Other preclinical screenings have used models of human cancer-oriented tumors, obtaining both positive (the pattern was predictive) and negative (the model did not predict the clinical activity of the compound) in different types of human malignancies.[23],[34],[35] In any case, they all have based their conclusions in the observation rather than in rigorous statistical analyzed trends. On the other hand, these studies have used dichotomous definitions of antineoplastic activity in both preclinical and clinical data, based on arbitrary, nonvalidated cutoffs (i.e., 20% response rates in Phase II clinical trials, 42% in xenografts cell lines of human and murine grafts). Therefore, the processes of discovery of new anticancer agents require a platform that can be actually predictive of the expected activity in humans of tested compounds. Preclinical models currently available are not well suited to achieve these objectives. Cell line xenografts do not reconstitute the architecture or the microenvironment of human cancer and carry adaptive mutations not present in the original tumor.

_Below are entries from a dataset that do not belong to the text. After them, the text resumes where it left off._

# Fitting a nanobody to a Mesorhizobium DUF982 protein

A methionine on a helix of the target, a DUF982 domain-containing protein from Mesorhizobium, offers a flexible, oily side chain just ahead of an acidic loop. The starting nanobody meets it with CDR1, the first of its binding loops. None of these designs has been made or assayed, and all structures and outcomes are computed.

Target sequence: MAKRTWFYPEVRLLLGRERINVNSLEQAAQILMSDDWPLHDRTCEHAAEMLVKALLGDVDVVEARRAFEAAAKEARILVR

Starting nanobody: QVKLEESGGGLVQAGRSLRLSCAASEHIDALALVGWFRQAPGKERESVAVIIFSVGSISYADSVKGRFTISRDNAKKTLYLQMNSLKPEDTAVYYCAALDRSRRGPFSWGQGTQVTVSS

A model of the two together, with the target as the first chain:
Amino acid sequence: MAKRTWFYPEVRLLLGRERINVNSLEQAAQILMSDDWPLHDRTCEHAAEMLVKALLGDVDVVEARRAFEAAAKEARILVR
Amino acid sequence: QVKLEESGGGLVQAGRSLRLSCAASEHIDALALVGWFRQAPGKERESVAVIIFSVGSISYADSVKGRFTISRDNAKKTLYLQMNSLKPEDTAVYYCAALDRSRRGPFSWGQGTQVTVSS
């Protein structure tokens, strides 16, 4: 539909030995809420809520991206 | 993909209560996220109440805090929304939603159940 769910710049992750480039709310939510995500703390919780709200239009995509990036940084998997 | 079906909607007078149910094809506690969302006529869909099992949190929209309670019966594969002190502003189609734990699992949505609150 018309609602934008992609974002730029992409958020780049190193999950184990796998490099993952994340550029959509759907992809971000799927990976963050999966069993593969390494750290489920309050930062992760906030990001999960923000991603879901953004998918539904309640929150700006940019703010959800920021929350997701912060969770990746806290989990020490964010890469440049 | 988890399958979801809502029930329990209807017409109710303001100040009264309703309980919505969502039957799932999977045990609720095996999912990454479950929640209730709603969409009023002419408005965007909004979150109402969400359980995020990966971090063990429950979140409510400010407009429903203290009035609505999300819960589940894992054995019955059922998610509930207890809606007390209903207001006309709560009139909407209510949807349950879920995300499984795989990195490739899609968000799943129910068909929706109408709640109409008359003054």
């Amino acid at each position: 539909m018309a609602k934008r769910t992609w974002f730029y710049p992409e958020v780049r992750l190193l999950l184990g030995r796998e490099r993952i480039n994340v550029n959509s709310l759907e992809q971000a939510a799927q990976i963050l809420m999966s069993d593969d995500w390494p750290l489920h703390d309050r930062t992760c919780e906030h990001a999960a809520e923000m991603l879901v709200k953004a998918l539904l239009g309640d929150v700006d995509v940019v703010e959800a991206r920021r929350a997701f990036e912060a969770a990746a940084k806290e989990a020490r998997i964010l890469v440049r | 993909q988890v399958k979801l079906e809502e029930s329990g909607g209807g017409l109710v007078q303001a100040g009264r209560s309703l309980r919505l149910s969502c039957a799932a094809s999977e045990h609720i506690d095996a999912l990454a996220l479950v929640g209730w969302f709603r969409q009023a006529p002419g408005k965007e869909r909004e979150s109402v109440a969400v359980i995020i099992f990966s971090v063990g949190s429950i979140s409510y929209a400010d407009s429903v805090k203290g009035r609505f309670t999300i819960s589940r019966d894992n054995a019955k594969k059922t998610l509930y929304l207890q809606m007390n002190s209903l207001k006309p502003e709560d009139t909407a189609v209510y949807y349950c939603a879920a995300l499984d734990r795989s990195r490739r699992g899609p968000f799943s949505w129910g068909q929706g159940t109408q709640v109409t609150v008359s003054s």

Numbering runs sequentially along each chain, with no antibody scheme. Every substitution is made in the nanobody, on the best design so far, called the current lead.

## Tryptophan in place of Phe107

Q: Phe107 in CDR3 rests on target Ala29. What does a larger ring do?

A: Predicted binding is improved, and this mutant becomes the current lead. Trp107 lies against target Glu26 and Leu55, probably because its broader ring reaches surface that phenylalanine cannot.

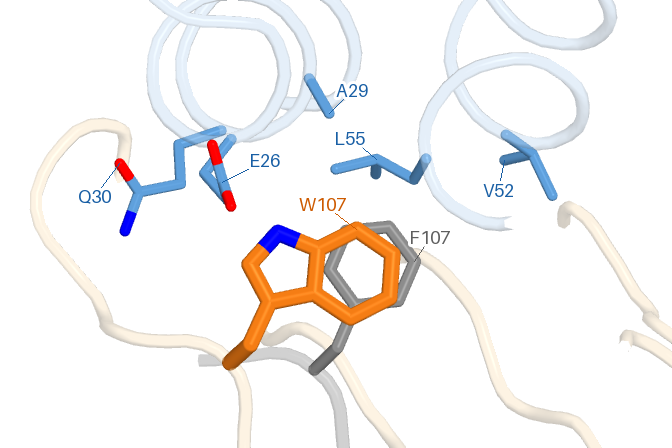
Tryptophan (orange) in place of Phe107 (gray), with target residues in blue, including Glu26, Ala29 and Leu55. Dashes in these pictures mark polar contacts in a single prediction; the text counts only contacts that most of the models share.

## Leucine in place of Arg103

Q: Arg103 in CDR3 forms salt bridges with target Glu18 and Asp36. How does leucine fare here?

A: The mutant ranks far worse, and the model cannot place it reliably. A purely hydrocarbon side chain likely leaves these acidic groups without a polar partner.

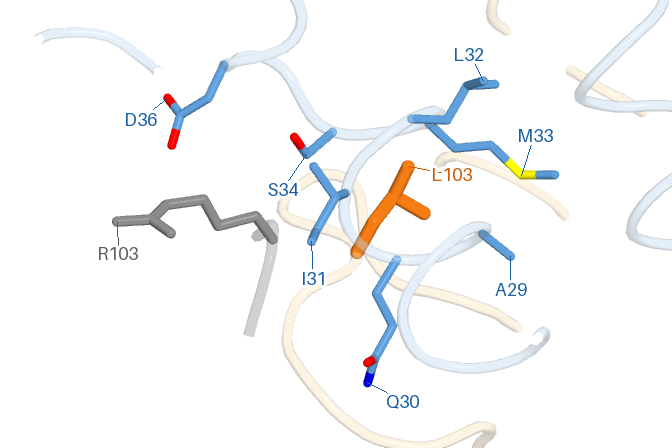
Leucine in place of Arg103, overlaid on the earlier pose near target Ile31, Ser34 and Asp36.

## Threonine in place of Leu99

  Patient-Derived Xenograft Models of Cancer Top

The use of preclinical models is a key component in every aspect of translational research in cancer. In recent years, there has been an increasing interest in the application of preclinical cancer models which can actually recapitulate the clinical disease, including patient-derived xenografts (PDXs). The PDX models are not new, and in the 1980s, some studies showed a high correlation between clinical response to cytotoxic drugs in adults and the response observed in PDX models.[36],[37] The process of generating PDX models from fresh primary or metastatic tumors is a technique widely described in the literature.[38],[39],[40],[41] It is based on transferring the primary tumor from the patient directly to the immunosuppressed mouse. Briefly, the tumor (primary or metastatic tissue) is obtained from fresh surgical resection or biopsy. It will be mechanically or chemically cut into small pieces, carefully discarding the necrotic areas, and implanted into an immunocompromised mouse (e.g., nude or NOD-SCID) [Figure 2]. Tumor pieces can be implanted alone or enriched with matrigel or human fibroblasts.
Figure 2: Schematic representation of patient-derived tumor xenograft generation: engraftment, expansion, and treatment phases are shown

Click here to view

Matrigel implantation provides nutrients to the newly implanted tissue, while human fibroblasts enrichment serves to compensate the recruitment of newly-specific cells from host extracellular matrix. When tumors have grown, another cohort is reimplanted to expand the sample [Figure 2]. The time required for the successful implantation is variable, usually from 1 to 12 months. In the expansion phase, samples are reimplanted generating cohorts of the same tumors in immunodeficient mice to begin biological studies, clinical efficacy of drug studies, or search for response biomarkers to new therapies. These latter studies usually develop in early generations, called Phase 0 trials.[40],[42] It has been observed that the mouse-mouse tumor spread does not make substantial changes in the characteristics of the tumor or the response to treatment. In fact, some studies have compared the response to treatment in several steps in PDX models and have shown a stable response between generations, supporting the phenotypic stability of these models.[35],[43] Different groups have developed specific implementation techniques, being the most common site for implantation the dorsal region (subcutaneous implantation). The orthotopic implantation, in the same organ from which the tumor originated, may be a better alternative when possible.[44],[45],[46],[47],[48] In some cases, regardless of the origin, the primary tumor has been implanted in the renal capsule to increase the efficiency of tumor growth.[49],[50],[51],[52],[53] Among the various techniques, orthotopic implantation is considered the one that more accurately reproduces the original tumor, both histologically and within its transcriptional profile.[54],[55] This is mainly due to the effect of the microenvironment since the interplay between tumor and stroma is tissue specific.[56] Although some studies show some variation in gene expression associated to the human stroma compartment, because the tumor recruits stroma from the host,[57],[58] the single nucleotide polymorphisms, and copy number variations are reproducible.[54],[55]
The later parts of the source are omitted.